In other words: is it possible, to place a static electric charge (producing only an electrostatic field) for example on the moon, with no EM radiation being detectable if one is next to it, but being detectable at a long distance by an object that is moving relative to it?
 A: If I understand correctly you are asking how observer dependent is electromagnetic radiation. 
The first thing is that non uniformly accelerated charges are described in a inertial frame by Larmor's formula and Abrahm-Lorentz force which take into account the radiated field and the recoil on the particle.
Now in special relativity and Newtonian mechanics acceleration is an observer independent concept. For example in special relativity acceleration is meant with respect the non dynamic flat spacetime (Minkowski spacetime). In Newtonian mechanics with respect the Newtonian space and time. This last framework is the context where the above description of an accelerating particle applies.  
So if those theories were how the world is described completely the radiation  only depends on the absolute acceleration of the charge which is  independent of the observers.
However, in the real world we know that at least GR and QFT must be consider for a more complete description. Does the picture change when this theories are take into account? 
If we add QFT and allow the background to be curved but still static.  The answer is yes and is given  by the Unruh effect.

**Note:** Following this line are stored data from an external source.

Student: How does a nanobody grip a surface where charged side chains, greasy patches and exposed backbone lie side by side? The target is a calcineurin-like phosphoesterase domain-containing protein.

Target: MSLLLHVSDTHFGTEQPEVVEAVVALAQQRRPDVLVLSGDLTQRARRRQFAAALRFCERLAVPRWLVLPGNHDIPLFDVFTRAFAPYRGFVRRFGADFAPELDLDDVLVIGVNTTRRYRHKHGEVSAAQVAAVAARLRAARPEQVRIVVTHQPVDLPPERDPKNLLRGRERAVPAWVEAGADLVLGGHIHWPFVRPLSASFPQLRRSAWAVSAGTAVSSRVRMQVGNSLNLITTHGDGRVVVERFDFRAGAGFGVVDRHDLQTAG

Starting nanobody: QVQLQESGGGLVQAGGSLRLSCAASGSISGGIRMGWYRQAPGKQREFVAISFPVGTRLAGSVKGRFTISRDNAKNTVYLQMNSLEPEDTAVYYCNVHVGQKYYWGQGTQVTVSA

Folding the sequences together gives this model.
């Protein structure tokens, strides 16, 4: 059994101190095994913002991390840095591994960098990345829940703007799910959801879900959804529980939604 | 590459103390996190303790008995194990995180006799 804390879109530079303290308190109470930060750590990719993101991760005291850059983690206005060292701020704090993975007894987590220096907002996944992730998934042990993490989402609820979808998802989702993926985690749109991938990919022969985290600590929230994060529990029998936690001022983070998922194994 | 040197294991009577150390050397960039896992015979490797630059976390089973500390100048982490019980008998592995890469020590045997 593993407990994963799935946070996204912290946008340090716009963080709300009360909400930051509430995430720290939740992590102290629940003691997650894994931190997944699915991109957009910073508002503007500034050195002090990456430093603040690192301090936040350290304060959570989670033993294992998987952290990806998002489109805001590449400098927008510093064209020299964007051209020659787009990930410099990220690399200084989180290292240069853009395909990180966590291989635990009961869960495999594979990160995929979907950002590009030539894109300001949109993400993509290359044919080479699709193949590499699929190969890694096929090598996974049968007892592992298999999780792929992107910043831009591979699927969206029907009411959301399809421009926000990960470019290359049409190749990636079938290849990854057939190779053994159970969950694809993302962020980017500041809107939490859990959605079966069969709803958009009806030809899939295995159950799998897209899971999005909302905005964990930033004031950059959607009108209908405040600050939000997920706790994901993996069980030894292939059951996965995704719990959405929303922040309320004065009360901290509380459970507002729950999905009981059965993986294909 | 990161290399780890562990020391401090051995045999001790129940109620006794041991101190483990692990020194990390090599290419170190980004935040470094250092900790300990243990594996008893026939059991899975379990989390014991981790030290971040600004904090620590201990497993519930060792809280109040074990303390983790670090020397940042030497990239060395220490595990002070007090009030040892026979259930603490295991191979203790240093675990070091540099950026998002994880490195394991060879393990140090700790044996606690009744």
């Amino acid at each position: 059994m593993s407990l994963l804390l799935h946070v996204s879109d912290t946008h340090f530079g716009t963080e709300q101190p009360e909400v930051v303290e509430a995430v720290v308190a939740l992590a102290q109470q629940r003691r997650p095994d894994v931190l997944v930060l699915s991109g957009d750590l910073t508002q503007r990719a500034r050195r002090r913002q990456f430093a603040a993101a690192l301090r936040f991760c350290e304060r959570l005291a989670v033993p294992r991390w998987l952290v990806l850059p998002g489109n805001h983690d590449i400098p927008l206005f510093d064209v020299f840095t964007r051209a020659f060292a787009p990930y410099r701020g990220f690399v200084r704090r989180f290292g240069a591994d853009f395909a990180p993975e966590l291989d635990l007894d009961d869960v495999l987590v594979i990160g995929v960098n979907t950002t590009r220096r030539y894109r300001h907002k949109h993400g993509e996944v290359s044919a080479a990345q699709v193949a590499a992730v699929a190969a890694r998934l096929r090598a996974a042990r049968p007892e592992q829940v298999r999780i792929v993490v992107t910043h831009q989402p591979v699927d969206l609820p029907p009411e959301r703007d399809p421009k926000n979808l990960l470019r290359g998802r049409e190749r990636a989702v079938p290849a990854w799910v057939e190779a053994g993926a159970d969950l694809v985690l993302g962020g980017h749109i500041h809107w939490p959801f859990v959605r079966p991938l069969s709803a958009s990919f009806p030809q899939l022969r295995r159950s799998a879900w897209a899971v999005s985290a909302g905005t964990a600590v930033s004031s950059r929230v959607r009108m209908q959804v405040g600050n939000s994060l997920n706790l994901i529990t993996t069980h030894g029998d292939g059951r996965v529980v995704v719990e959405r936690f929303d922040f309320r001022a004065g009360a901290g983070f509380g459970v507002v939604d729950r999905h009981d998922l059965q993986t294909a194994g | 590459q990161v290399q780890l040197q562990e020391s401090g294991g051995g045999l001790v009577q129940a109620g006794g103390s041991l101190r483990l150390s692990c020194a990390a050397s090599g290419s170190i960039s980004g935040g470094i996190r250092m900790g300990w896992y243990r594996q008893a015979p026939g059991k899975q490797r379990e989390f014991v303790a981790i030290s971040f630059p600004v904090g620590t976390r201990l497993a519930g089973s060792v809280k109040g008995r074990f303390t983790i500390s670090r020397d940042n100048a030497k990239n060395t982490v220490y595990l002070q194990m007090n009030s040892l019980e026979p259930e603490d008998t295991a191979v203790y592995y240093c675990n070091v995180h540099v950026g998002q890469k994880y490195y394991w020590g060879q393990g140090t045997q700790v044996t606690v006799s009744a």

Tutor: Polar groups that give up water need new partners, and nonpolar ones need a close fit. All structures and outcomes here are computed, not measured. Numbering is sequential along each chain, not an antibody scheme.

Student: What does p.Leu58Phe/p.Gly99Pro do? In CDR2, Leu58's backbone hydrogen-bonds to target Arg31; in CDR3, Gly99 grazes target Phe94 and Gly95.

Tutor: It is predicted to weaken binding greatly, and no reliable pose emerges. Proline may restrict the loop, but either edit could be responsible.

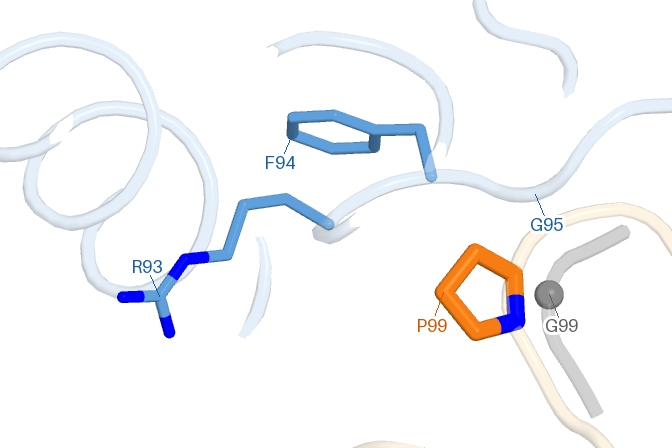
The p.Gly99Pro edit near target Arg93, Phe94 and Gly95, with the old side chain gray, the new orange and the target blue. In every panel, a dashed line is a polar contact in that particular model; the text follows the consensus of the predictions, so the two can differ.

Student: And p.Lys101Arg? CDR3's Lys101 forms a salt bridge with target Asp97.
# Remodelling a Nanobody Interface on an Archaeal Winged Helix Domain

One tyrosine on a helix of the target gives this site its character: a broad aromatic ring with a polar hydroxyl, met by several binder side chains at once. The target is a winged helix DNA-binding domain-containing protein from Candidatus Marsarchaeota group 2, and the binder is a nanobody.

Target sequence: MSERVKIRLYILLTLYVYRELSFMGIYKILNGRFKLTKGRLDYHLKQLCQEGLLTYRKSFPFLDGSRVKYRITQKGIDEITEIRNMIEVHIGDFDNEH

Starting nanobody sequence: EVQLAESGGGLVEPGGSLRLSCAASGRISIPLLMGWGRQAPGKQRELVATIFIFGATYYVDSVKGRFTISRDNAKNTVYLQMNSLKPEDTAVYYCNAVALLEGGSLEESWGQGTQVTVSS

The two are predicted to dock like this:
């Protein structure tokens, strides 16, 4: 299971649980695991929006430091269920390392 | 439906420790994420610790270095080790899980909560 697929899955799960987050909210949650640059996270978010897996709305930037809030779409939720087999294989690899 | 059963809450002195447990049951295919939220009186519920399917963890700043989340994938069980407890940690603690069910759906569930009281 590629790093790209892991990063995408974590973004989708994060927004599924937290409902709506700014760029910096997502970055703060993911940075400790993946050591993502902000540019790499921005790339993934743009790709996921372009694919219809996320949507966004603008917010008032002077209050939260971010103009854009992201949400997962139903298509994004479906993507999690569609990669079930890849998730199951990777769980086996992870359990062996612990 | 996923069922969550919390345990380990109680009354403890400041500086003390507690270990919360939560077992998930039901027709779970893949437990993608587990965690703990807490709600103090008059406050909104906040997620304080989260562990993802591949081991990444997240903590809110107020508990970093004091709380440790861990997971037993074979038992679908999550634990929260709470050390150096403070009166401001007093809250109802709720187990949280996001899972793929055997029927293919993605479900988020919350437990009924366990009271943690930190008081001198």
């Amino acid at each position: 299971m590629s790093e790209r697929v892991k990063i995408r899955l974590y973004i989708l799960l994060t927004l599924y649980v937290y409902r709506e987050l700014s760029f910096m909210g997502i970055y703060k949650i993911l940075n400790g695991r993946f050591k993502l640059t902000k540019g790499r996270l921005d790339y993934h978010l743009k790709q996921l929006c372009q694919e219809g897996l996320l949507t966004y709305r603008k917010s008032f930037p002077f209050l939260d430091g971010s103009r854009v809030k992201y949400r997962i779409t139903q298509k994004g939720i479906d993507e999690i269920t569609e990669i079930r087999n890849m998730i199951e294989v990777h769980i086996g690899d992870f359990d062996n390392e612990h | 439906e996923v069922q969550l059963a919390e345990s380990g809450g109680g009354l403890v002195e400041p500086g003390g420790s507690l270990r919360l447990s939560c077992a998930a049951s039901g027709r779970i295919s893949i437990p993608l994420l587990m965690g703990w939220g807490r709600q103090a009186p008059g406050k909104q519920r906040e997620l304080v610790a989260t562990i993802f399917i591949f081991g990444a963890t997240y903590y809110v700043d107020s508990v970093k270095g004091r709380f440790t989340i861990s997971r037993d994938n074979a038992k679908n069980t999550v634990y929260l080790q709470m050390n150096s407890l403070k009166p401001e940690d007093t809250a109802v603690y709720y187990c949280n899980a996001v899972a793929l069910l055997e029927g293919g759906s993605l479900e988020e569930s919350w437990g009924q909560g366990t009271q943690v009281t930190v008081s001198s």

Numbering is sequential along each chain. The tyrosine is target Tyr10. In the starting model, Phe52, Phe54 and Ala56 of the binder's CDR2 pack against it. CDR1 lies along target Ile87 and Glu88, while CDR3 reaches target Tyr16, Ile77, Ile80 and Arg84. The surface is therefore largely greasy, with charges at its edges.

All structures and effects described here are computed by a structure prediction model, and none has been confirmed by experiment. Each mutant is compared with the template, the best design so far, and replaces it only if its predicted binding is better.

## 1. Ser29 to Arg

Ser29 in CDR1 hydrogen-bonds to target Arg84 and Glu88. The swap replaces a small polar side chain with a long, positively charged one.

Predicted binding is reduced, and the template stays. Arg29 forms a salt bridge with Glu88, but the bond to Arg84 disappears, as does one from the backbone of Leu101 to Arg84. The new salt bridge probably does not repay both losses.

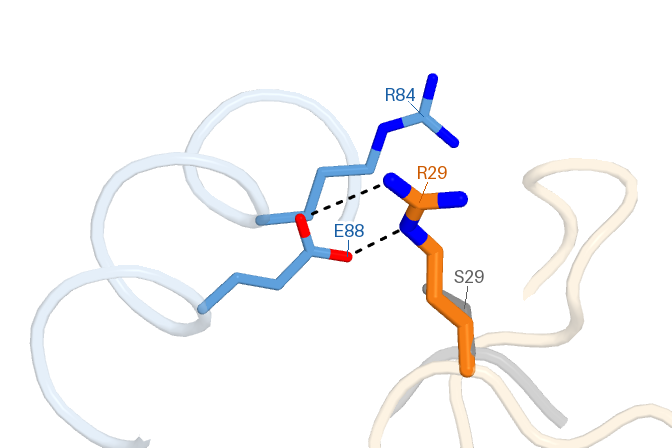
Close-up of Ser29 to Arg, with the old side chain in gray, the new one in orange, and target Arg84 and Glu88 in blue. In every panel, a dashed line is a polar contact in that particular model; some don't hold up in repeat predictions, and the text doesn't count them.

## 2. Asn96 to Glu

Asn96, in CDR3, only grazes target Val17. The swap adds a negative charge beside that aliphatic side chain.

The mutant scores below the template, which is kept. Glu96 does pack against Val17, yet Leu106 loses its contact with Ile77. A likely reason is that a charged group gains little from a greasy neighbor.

Observers detect thermal baths depending on their state of motion.
If we add GR but remain with a classical description of Electromagnetism then there is not a definite answer. The problem arises because of several reasons. First we don't know how to solve Einstein's equation with point particle sources. The second is that in GR there is the assumption of the complete physical equivalence of the gravitational field and a corresponding acceleration of the reference system. If the answer to the uniform acceleration is yes, then static charges in a uniform gravitational field must radiate or the equivalence principle is wrong.
Moreover,as pointed in this answer the description of a uniformly accelerated charge particle is not settled even at the level of classical Electromagnetism in Minkowswki spacetime. The difficulty is in knowing how to correctly account for the influence of a charged particle on itself.